* _The task_
Keep the images out while you set down the data exactly.

* _Task inputs_
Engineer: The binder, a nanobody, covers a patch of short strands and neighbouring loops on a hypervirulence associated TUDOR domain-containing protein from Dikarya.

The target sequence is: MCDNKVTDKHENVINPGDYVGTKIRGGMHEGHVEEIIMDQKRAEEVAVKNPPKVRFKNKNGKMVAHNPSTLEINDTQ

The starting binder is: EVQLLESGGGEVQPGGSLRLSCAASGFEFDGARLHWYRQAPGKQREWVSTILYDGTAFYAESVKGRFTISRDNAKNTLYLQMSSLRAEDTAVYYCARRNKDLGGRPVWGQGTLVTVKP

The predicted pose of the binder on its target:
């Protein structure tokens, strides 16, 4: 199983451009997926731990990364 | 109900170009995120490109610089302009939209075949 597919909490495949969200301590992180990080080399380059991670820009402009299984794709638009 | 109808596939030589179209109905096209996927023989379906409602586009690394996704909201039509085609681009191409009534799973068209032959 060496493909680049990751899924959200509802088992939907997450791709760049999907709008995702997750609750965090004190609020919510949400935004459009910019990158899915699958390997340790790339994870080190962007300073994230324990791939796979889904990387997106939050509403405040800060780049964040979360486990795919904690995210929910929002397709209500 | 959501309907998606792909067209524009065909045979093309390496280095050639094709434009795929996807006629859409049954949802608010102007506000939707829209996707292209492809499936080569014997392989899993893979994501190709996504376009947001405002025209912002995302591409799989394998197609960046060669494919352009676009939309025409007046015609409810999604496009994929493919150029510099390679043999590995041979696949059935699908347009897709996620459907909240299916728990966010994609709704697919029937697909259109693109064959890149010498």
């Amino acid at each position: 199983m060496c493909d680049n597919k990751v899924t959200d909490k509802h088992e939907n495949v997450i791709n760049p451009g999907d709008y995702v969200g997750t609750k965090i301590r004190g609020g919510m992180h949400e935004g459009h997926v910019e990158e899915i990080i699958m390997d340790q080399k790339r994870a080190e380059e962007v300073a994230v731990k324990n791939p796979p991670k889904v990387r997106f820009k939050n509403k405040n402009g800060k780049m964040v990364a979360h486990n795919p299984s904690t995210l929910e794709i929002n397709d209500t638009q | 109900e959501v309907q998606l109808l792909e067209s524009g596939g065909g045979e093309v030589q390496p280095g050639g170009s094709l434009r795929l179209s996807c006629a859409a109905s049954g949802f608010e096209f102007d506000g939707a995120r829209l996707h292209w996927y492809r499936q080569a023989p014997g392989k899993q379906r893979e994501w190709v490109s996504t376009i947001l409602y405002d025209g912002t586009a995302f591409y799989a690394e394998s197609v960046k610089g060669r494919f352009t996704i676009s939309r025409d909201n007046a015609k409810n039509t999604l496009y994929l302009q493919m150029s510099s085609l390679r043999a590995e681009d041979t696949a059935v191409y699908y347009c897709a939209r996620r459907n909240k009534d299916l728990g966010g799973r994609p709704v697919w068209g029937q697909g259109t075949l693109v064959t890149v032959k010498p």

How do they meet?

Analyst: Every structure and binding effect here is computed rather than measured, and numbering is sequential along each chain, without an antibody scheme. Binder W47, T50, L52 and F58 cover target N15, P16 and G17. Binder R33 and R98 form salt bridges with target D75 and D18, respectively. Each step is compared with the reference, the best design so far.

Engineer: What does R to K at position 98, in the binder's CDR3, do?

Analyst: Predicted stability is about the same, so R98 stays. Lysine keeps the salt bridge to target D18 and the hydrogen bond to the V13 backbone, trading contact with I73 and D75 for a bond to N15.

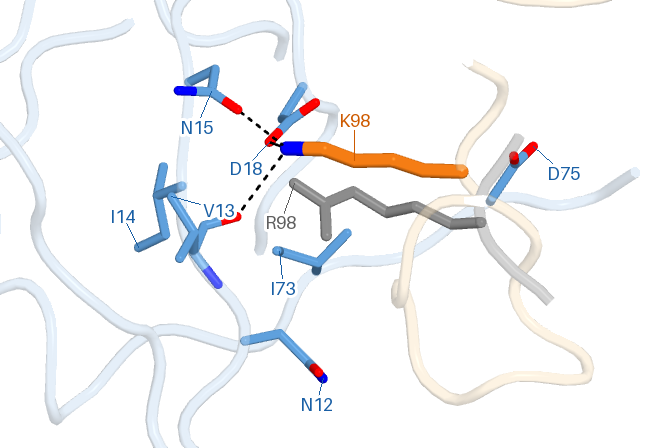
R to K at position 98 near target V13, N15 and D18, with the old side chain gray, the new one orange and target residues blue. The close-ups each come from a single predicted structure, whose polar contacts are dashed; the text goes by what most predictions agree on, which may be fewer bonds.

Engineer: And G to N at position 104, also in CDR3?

* _Task result_
Engineer: The binder, a nanobody, covers a patch of short strands and neighbouring loops on a hypervirulence associated TUDOR domain-containing protein from Dikarya.

The target sequence is: MCDNKVTDKHENVINPGDYVGTKIRGGMHEGHVEEIIMDQKRAEEVAVKNPPKVRFKNKNGKMVAHNPSTLEINDTQ

The starting binder is: EVQLLESGGGEVQPGGSLRLSCAASGFEFDGARLHWYRQAPGKQREWVSTILYDGTAFYAESVKGRFTISRDNAKNTLYLQMSSLRAEDTAVYYCARRNKDLGGRPVWGQGTLVTVKP

The predicted pose of the binder on its target:
């Protein structure tokens, strides 16, 4: 199983451009997926731990990364 | 109900170009995120490109610089302009939209075949 597919909490495949969200301590992180990080080399380059991670820009402009299984794709638009 | 109808596939030589179209109905096209996927023989379906409602586009690394996704909201039509085609681009191409009534799973068209032959 060496493909680049990751899924959200509802088992939907997450791709760049999907709008995702997750609750965090004190609020919510949400935004459009910019990158899915699958390997340790790339994870080190962007300073994230324990791939796979889904990387997106939050509403405040800060780049964040979360486990795919904690995210929910929002397709209500 | 959501309907998606792909067209524009065909045979093309390496280095050639094709434009795929996807006629859409049954949802608010102007506000939707829209996707292209492809499936080569014997392989899993893979994501190709996504376009947001405002025209912002995302591409799989394998197609960046060669494919352009676009939309025409007046015609409810999604496009994929493919150029510099390679043999590995041979696949059935699908347009897709996620459907909240299916728990966010994609709704697919029937697909259109693109064959890149010498």
């Amino acid at each position: 199983m060496c493909d680049n597919k990751v899924t959200d909490k509802h088992e939907n495949v997450i791709n760049p451009g999907d709008y995702v969200g997750t609750k965090i301590r004190g609020g919510m992180h949400e935004g459009h997926v910019e990158e899915i990080i699958m390997d340790q080399k790339r994870a080190e380059e962007v300073a994230v731990k324990n791939p796979p991670k889904v990387r997106f820009k939050n509403k405040n402009g800060k780049m964040v990364a979360h486990n795919p299984s904690t995210l929910e794709i929002n397709d209500t638009q | 109900e959501v309907q998606l109808l792909e067209s524009g596939g065909g045979e093309v030589q390496p280095g050639g170009s094709l434009r795929l179209s996807c006629a859409a109905s049954g949802f608010e096209f102007d506000g939707a995120r829209l996707h292209w996927y492809r499936q080569a023989p014997g392989k899993q379906r893979e994501w190709v490109s996504t376009i947001l409602y405002d025209g912002t586009a995302f591409y799989a690394e394998s197609v960046k610089g060669r494919f352009t996704i676009s939309r025409d909201n007046a015609k409810n039509t999604l496009y994929l302009q493919m150029s510099s085609l390679r043999a590995e681009d041979t696949a059935v191409y699908y347009c897709a939209r996620r459907n909240k009534d299916l728990g966010g799973r994609p709704v697919w068209g029937q697909g259109t075949l693109v064959t890149v032959k010498p």

How do they meet?

Analyst: Every structure and binding effect here is computed rather than measured, and numbering is sequential along each chain, without an antibody scheme. Binder W47, T50, L52 and F58 cover target N15, P16 and G17. Binder R33 and R98 form salt bridges with target D75 and D18, respectively. Each step is compared with the reference, the best design so far.

Engineer: What does R to K at position 98, in the binder's CDR3, do?

Analyst: Predicted stability is about the same, so R98 stays. Lysine keeps the salt bridge to target D18 and the hydrogen bond to the V13 backbone, trading contact with I73 and D75 for a bond to N15.

R to K at position 98 near target V13, N15 and D18, with the old side chain gray, the new one orange and target residues blue. The close-ups each come from a single predicted structure, whose polar contacts are dashed; the text goes by what most predictions agree on, which may be fewer bonds.

Engineer: And G to N at position 104, also in CDR3?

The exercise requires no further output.